Bian Tao, Jiang Zhong-Ping
IEEE Trans Neural Netw Learn Syst. 2022 Jul;33(7):2781-2790. doi: 10.1109/TNNLS.2020.3045087. Epub 2022 Jul 6.
This article studies the adaptive optimal control problem for continuous-time nonlinear systems described by differential equations. A key strategy is to exploit the value iteration (VI) method proposed initially by Bellman in 1957 as a fundamental tool to solve dynamic programming problems. However, previous VI methods are all exclusively devoted to the Markov decision processes and discrete-time dynamical systems. In this article, we aim to fill up the gap by developing a new continuous-time VI method that will be applied to address the adaptive or nonadaptive optimal control problems for continuous-time systems described by differential equations. Like the traditional VI, the continuous-time VI algorithm retains the nice feature that there is no need to assume the knowledge of an initial admissible control policy. As a direct application of the proposed VI method, a new class of adaptive optimal controllers is obtained for nonlinear systems with totally unknown dynamics. A learning-based control algorithm is proposed to show how to learn robust optimal controllers directly from real-time data. Finally, two examples are given to illustrate the efficacy of the proposed methodology.

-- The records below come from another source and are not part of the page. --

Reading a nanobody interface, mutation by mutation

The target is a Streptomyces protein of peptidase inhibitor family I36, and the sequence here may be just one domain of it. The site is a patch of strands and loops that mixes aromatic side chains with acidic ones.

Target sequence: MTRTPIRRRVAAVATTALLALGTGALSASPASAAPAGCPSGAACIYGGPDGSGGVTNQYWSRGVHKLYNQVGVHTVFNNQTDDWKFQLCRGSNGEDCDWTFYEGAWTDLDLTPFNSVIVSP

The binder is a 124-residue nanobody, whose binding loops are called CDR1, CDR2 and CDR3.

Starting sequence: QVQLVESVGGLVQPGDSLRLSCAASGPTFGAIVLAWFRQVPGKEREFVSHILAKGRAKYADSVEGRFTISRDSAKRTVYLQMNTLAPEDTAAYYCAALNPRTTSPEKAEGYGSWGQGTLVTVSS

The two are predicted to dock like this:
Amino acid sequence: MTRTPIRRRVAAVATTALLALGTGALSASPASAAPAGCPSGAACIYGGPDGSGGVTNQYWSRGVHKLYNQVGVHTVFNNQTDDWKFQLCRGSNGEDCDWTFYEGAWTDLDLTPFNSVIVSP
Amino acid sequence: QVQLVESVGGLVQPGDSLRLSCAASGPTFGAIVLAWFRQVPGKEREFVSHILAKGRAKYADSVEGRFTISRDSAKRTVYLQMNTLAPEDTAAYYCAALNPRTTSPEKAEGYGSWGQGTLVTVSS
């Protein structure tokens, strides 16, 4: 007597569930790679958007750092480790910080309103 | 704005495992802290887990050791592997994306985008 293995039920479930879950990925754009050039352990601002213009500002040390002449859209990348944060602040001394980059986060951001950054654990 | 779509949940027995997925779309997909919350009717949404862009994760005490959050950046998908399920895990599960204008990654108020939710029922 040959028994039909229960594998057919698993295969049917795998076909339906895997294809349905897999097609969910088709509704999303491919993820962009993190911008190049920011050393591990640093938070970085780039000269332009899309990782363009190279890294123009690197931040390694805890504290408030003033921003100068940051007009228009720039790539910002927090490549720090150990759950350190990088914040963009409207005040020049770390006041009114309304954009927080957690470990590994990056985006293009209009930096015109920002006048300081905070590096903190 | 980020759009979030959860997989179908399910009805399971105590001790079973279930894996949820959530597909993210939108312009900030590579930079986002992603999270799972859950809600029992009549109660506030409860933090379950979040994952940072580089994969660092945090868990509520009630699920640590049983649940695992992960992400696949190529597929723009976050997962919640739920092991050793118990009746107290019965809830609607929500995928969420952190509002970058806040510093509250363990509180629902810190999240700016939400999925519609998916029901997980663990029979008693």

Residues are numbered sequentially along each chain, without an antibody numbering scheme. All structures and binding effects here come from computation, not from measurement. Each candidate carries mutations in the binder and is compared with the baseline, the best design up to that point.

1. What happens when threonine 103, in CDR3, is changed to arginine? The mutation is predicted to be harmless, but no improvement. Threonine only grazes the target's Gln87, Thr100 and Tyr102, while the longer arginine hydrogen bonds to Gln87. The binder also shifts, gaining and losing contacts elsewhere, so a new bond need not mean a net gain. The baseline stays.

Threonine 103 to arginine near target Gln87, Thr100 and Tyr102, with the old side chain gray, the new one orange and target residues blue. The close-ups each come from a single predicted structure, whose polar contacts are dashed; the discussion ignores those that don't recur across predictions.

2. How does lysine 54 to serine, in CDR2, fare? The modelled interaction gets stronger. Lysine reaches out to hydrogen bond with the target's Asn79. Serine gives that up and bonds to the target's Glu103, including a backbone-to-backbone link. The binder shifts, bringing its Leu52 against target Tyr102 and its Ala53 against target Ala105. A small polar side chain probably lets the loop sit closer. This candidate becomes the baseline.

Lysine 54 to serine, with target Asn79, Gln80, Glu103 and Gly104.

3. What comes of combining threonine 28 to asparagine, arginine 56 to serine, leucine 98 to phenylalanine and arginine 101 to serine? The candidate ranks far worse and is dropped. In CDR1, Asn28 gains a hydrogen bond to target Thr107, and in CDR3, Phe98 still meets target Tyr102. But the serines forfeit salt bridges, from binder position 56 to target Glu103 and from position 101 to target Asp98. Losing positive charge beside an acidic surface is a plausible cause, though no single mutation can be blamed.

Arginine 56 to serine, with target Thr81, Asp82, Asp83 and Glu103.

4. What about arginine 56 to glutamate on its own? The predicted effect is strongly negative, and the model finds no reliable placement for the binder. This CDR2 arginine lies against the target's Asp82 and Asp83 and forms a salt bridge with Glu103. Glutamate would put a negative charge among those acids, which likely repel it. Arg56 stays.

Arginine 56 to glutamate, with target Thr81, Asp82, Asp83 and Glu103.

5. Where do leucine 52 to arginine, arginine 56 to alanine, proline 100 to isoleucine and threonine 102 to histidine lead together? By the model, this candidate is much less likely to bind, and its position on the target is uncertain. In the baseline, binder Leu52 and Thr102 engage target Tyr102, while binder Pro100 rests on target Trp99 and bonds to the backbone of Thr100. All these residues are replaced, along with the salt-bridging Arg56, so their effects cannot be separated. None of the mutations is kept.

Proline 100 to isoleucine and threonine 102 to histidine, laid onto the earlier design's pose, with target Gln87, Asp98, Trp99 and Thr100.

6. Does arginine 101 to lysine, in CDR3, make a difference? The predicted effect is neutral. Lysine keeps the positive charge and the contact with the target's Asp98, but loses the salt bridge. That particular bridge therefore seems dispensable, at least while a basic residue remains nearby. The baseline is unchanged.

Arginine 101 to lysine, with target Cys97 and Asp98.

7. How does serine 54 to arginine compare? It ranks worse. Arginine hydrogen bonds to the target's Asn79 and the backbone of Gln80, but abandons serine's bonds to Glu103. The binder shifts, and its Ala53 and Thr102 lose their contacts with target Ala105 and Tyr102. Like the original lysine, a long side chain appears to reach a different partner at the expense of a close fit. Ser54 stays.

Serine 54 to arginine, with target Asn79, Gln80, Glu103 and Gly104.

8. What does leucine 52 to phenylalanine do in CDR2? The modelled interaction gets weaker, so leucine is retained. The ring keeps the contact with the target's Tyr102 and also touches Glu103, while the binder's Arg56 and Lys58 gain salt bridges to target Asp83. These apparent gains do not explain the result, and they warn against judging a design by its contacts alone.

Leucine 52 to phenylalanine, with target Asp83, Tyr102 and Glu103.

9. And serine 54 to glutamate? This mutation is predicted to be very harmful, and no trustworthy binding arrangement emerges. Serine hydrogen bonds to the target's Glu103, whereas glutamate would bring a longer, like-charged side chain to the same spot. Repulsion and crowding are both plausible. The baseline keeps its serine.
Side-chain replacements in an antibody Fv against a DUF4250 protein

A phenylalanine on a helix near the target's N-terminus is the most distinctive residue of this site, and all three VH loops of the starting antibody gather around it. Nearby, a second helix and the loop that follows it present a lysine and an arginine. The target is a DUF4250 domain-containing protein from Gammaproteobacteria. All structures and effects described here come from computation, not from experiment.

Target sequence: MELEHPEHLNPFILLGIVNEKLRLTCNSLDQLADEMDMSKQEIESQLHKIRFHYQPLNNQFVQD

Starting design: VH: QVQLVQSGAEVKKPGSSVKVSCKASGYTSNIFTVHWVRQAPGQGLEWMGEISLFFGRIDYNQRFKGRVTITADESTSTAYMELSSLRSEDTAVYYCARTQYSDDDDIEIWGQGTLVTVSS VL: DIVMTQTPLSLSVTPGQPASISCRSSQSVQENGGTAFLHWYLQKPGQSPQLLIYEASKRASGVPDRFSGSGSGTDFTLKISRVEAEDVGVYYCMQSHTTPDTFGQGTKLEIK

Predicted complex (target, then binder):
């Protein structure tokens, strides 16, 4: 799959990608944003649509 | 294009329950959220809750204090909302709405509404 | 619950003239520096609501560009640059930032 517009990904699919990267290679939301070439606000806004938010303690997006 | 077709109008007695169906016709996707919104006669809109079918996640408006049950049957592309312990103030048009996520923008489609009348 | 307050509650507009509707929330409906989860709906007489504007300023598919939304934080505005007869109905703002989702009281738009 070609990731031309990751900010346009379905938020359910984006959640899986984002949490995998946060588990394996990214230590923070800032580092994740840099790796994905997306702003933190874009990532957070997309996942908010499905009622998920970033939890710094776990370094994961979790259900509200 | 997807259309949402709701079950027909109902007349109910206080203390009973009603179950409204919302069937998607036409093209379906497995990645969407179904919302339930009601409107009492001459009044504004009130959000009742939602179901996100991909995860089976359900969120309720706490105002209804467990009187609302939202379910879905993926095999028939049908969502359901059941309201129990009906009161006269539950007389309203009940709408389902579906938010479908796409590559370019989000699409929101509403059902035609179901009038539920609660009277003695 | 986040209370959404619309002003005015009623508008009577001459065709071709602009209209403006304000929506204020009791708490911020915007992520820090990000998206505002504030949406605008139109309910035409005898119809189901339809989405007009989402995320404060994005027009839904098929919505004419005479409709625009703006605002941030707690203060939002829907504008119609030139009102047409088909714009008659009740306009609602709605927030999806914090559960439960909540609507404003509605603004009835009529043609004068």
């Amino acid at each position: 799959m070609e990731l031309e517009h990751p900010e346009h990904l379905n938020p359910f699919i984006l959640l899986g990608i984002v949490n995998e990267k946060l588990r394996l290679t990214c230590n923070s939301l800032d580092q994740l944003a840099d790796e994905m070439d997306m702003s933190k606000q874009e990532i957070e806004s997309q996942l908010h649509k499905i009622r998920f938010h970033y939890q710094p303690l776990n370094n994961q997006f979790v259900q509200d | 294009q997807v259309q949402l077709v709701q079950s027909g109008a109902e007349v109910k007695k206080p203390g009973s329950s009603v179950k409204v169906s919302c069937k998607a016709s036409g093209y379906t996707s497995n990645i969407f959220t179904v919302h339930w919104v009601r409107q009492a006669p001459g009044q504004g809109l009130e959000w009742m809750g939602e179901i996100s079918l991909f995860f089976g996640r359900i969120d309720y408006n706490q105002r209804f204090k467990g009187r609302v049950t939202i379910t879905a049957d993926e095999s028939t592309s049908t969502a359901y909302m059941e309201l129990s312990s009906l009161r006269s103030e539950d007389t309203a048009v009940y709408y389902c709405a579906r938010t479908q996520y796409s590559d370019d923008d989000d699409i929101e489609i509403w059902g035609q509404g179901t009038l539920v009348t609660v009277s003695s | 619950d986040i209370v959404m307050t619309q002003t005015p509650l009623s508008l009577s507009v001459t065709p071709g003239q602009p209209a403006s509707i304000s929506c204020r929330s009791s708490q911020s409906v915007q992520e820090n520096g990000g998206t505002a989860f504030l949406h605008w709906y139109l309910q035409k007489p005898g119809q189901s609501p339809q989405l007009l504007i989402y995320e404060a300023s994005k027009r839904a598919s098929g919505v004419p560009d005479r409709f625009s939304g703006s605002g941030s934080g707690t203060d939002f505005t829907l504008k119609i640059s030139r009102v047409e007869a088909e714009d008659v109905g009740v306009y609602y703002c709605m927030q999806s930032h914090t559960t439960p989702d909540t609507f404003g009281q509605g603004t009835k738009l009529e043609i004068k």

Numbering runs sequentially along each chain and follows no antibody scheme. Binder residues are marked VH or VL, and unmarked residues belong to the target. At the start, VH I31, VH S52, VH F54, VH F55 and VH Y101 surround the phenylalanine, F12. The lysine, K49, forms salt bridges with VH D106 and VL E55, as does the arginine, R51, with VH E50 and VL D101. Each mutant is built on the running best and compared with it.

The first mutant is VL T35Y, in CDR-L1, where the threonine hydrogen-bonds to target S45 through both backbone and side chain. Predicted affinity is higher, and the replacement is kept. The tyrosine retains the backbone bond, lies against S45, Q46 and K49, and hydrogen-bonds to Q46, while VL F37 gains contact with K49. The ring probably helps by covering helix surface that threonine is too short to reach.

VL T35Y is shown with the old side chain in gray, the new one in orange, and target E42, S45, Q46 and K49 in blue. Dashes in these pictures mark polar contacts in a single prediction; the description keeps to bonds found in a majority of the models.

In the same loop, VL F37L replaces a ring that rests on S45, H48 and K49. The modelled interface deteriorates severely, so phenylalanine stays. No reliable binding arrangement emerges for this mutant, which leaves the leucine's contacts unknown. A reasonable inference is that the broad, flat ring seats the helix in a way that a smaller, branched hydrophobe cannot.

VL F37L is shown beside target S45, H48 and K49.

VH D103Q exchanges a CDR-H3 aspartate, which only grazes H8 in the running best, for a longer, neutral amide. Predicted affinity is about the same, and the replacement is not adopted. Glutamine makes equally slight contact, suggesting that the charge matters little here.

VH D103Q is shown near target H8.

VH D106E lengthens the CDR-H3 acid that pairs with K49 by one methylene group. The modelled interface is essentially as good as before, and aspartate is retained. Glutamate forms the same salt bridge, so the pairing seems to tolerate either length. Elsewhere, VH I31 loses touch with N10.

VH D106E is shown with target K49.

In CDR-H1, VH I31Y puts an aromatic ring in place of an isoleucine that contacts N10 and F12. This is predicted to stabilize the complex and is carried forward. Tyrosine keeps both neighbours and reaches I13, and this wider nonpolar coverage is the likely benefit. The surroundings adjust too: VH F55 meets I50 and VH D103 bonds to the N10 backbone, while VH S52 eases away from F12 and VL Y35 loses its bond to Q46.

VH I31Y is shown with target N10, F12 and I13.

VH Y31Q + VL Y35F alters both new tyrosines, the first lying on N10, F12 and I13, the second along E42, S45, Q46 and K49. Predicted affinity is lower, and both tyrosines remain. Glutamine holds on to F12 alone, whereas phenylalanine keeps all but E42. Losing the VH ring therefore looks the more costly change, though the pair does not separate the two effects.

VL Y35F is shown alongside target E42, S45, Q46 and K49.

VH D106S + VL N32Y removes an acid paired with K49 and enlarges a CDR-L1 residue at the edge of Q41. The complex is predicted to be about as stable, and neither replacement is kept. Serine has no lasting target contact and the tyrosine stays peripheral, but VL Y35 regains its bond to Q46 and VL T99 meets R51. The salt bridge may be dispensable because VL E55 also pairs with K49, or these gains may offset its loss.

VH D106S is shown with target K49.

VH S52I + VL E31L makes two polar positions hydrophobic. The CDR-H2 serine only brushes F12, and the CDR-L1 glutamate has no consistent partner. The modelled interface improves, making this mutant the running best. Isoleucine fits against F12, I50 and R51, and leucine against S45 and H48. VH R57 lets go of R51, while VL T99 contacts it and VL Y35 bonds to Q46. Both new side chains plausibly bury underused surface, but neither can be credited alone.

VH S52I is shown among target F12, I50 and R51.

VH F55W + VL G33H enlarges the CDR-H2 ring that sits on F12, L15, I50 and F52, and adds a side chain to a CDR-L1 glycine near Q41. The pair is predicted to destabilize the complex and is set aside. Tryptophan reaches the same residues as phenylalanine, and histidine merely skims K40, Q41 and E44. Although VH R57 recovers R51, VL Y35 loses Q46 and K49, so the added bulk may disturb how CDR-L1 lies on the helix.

本文研究了由微分方程描述的连续时间非线性系统的自适应最优控制问题。一个关键策略是利用贝尔曼于1957年最初提出的价值迭代(VI)方法,将其作为解决动态规划问题的基本工具。然而,以前的VI方法都专门用于马尔可夫决策过程和离散时间动态系统。在本文中,我们旨在通过开发一种新的连续时间VI方法来填补这一空白,该方法将用于解决由微分方程描述的连续时间系统的自适应或非自适应最优控制问题。与传统的VI一样,连续时间VI算法保留了一个很好的特性,即无需假设初始可允许控制策略的知识。作为所提出的VI方法的直接应用,针对动力学完全未知的非线性系统,获得了一类新的自适应最优控制器。提出了一种基于学习的控制算法,以展示如何直接从实时数据中学习鲁棒最优控制器。最后,给出了两个例子来说明所提方法的有效性。